At the time of her youth, Fado had already entered the aristocratic environment, and was no longer confined to the marginal way of life of Lisbon's taverns, dockyards and brothels. Her great-granduncle D. João do Carmo de Noronha and her brother D. Vasco de Noronha, as well as her acquaintances D. Pedro and D. António de Bragança (House of Lafões), were all renowned amateur fadistas. She began singing the Fado in the intimate circle of her family and friends but soon the fame of her proven talent spread out.

==Career and Marriage==
In 1938, at the age of 20, Maria Teresa de Noronha was invited by the Portuguese broadcasting company (Emissora Nacional) to perform at a regular biweekly fado program. She did so uninterruptedly until 1961, with the exception of a four-year pause following her marriage in December 1947 to the Count of Sabrosa, D. José António Guimarães Serôdio, himself an amateur guitarist and, later on, a distinguished composer of fados.

Maria Teresa de Noronha retired from her artistic career in 1961, and thus discontinued her E.N. program. She nevertheless took on several invitations to sing in Monaco (both at the Monte Carlo casino and privately for Princes Rainier and Grace at the Palace), London (BBC and Casa de Portugal), at an homage to Alfredo Marceneiro in 1963 and in RTP in 1968, while continuing to record LPs until 1971.

==Retirement and later years==
In 1973, she discontinued even her informal public performances and her last public appearance took place in 1976, at the Fado house Picadeiro in Cascais. Maria Teresa de Noronha died of prolonged disease at her house of São Pedro de Sintra on July 5, 1993.

==Unique Voice in Fado==
Maria Teresa de Noronha's particularity in fado is due to her voice, expressive force and her synchronization with the instruments.

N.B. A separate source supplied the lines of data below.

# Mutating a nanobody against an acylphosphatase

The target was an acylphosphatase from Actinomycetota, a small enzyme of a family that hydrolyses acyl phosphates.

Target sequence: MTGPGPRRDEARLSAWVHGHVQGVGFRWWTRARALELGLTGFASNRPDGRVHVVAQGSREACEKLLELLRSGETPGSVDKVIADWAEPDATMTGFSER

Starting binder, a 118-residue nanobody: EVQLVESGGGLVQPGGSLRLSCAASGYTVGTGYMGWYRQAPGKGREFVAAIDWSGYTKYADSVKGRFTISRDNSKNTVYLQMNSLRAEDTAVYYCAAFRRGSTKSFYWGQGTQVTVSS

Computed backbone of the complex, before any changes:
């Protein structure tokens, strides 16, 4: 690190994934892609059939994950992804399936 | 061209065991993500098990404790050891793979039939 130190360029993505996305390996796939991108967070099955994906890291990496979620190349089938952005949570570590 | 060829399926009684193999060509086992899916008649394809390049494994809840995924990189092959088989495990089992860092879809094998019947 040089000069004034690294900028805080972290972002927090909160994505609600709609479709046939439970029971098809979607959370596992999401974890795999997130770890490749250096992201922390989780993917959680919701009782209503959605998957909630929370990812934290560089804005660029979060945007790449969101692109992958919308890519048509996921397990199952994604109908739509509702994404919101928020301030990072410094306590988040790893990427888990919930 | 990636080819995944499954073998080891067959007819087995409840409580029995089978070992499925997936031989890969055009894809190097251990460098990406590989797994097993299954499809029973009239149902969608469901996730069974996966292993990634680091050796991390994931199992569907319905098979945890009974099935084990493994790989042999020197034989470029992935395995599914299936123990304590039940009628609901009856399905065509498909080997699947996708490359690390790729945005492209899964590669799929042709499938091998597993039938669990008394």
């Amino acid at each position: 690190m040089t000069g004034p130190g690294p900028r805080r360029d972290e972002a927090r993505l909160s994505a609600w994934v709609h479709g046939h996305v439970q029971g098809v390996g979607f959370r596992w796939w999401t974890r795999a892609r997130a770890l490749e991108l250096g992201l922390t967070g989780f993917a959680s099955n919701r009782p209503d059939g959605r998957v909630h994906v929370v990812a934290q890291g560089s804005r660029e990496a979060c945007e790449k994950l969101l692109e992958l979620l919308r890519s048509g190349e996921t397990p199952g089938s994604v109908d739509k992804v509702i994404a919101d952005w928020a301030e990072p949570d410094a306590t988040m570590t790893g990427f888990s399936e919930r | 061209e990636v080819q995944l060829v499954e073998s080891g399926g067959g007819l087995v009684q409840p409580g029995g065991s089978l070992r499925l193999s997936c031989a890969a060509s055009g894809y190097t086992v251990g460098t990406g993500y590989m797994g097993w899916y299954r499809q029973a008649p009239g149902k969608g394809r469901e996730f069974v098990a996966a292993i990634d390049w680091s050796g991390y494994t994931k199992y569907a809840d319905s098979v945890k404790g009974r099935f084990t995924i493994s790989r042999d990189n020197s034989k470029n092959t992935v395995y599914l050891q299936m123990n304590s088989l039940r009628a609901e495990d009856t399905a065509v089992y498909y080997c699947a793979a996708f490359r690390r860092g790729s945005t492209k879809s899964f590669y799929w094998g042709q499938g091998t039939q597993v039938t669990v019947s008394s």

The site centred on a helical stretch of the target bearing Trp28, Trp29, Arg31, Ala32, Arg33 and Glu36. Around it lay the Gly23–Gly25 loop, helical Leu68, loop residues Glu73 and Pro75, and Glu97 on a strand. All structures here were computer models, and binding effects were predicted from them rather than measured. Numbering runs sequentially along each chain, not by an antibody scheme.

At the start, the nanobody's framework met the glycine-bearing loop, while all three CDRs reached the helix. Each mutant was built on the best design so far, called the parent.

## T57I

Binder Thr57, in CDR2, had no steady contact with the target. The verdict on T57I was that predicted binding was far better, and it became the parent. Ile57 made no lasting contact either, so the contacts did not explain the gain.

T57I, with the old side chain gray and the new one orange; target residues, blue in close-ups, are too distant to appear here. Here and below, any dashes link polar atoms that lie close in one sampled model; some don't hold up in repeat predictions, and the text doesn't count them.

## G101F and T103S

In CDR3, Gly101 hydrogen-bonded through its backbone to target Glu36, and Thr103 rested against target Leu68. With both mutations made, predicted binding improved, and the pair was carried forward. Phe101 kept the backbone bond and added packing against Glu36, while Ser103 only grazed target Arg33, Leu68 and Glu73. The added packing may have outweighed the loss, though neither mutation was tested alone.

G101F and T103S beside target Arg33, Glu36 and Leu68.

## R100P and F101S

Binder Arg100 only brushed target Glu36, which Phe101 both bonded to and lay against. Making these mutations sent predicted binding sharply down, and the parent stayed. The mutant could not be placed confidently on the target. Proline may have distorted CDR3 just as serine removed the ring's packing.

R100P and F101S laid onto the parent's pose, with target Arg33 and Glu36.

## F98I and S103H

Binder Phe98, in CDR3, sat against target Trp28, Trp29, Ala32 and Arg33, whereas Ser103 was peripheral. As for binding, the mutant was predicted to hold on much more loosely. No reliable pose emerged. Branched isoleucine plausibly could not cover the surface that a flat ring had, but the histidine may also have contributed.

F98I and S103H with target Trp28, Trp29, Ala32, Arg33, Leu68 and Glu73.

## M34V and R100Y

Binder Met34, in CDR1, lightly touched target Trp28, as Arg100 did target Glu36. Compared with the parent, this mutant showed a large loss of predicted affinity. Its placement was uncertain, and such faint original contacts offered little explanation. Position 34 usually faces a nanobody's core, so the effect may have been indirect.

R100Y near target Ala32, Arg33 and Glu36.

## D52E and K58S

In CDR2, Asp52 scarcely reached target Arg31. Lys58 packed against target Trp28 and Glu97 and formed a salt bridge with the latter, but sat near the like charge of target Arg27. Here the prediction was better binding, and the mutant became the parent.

The expressive force is a must for those rigorosos like M.T. Noronha, who interpreted almost exclusively fados castiços, in which the music is repeated four to five times. The challenge for the virtuous singer is to stylize, i.e. to vary the melodic design of each stanza according to the emotional suggestions of the lyrics themselves. Maria Teresa de Noronha's style was to introduce the fados with a simple and clear melody and subsequently to insert a variety of dynamic nuances, hinting the main words with either more intensity, an intimate whisper or briefly suspending her voice. Generally it isn't until the final stanza that the full climax is reached.

==Records==
Her first 78 rpm records date back to the early 1940s, with Pinto Coelho as guitarra and Abel Negrão as Viola. In 1952, besides resuming her E.N. program, M.T. Noronha recorded a new 78 rpm series, with Raul Nery at the guitarra and Joaquim do Vale at the viola. These same musicians accompanied her throughout her career and were reinforced from 1959 with the remnant members of the Raul Nery Guitar Ensamble. A series of 15 LPs were recorded from then on.